House Speaker Paul Ryan said that come 2018, Medicaid, Medicare, and welfare programs are heading to the chopping block.
If you thought the tantrums over tax reform were bad, brace yourself for the wailing and gnashing of teeth.
“We’re going to have to get back next year at entitlement reform, which is how you tackle the debt and the deficit,” Ryan said during an interview on Ross Kaminsky’s radio show.
According to Ryan, entitlements are the biggest “drivers of debt,” and “so we spend more time on the health-care entitlements because that’s really where the problem lies, fiscally speaking.”
This may run afoul of President Trump, who said during his campaign that he wouldn’t cut Medicare, but Paul believes the President has had a change of heart at this point. Ryan claims he’s been meeting privately with the President, and Trump is slowly coming around to the idea that entitlements need to be cut.
“I think the president is understanding choice and competition works everywhere, especially in Medicare,” Ryan said.
According to The Hill, Republicans are already gearing up to take a bite out of welfare.

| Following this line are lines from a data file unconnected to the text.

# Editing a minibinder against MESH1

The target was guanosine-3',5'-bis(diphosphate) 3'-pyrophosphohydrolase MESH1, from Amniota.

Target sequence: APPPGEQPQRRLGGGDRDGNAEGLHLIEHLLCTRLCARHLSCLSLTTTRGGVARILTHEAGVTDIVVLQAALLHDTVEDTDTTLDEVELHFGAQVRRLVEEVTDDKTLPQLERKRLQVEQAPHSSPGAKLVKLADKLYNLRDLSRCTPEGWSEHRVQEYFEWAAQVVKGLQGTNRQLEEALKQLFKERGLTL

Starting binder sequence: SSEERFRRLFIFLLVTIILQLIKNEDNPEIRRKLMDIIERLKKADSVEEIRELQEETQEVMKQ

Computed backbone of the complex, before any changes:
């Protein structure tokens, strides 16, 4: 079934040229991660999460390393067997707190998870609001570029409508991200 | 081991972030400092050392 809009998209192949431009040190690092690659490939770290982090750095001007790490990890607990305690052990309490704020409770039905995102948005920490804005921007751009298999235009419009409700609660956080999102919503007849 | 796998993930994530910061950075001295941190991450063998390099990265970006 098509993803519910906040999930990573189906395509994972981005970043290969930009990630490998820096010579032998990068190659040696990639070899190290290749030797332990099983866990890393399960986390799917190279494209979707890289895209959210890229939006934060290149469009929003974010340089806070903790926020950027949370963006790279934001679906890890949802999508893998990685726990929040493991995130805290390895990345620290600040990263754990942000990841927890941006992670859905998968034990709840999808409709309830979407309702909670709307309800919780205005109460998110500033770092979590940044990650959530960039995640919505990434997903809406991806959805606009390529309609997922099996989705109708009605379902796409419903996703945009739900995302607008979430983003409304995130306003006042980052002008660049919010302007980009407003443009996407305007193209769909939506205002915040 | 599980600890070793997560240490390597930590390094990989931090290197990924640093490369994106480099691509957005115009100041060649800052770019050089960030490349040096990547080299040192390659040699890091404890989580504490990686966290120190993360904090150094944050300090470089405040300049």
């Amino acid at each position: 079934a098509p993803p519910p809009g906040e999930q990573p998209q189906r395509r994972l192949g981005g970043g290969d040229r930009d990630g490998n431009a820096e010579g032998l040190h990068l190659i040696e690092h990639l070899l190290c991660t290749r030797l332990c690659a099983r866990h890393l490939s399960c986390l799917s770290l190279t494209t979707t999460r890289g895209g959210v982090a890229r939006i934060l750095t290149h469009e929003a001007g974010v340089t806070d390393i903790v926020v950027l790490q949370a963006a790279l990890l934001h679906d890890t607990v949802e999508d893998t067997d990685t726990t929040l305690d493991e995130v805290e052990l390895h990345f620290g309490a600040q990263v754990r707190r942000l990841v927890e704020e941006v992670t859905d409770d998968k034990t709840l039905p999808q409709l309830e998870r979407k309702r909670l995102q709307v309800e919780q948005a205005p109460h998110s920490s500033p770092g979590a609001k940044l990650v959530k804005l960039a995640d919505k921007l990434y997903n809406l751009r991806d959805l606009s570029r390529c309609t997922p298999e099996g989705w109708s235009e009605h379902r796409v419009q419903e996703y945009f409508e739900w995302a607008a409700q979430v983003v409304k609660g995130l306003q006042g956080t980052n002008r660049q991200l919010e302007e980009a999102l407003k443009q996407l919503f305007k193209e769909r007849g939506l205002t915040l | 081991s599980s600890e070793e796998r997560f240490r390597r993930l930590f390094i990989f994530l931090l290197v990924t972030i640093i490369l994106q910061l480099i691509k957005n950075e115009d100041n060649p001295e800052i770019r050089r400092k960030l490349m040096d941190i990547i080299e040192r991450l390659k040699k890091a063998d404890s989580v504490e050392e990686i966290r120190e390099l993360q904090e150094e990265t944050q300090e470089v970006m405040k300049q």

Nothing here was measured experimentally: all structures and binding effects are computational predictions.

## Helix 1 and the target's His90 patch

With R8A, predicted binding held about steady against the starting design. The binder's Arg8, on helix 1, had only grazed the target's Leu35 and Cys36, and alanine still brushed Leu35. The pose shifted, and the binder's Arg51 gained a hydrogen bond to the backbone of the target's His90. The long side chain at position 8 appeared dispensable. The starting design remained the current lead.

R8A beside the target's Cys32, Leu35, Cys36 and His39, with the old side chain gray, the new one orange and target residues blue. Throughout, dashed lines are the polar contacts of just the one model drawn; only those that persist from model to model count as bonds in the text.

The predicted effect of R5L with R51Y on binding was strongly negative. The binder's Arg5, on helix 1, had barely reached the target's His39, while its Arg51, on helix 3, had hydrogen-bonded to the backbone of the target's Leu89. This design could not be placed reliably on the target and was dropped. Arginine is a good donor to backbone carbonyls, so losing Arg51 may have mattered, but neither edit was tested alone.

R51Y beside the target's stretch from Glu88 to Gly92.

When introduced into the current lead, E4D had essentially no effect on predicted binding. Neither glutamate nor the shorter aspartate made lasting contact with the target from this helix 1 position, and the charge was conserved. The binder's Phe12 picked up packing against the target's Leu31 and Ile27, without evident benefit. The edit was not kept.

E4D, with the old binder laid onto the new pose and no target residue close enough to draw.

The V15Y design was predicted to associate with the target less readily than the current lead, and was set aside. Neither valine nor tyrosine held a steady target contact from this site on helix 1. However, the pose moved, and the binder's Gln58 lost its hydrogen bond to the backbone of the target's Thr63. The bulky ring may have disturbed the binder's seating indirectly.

Last week, House Ways and Means Committee Chairman Kevin Brady (R-Texas) said that once the tax bill was done, “welfare reform” was up next.
Sen. Marco Rubio (R-Fla.), last week, said “instituting structural changes to Social Security and Medicare for the future” will be the best way to reduce spending and generate economic growth.
Rep. Jeb Hensarling (R-Texas), chairman of the House Financial Services Committee, told Bloomberg TV that “the most important thing we can do with respect to the national debt, what we need to do, is obviously reform current entitlement programs for future generations.”
Ryan also wants to tackle the welfare system itself, like make reforms that include work requirements for food stamps.
“We have a welfare system that’s trapping people in poverty and effectively paying people not to work,” Ryan said. “We’ve got to work on that.”
According to The Hill, Senate Finance Committee Chairman Orrin Hatch (R-Utah) said something similar, saying he had a “rough time wanting to spend billions and billions and trillions of dollars to help people who won’t help themselves, won’t lift a finger and expect the federal government to do everything.”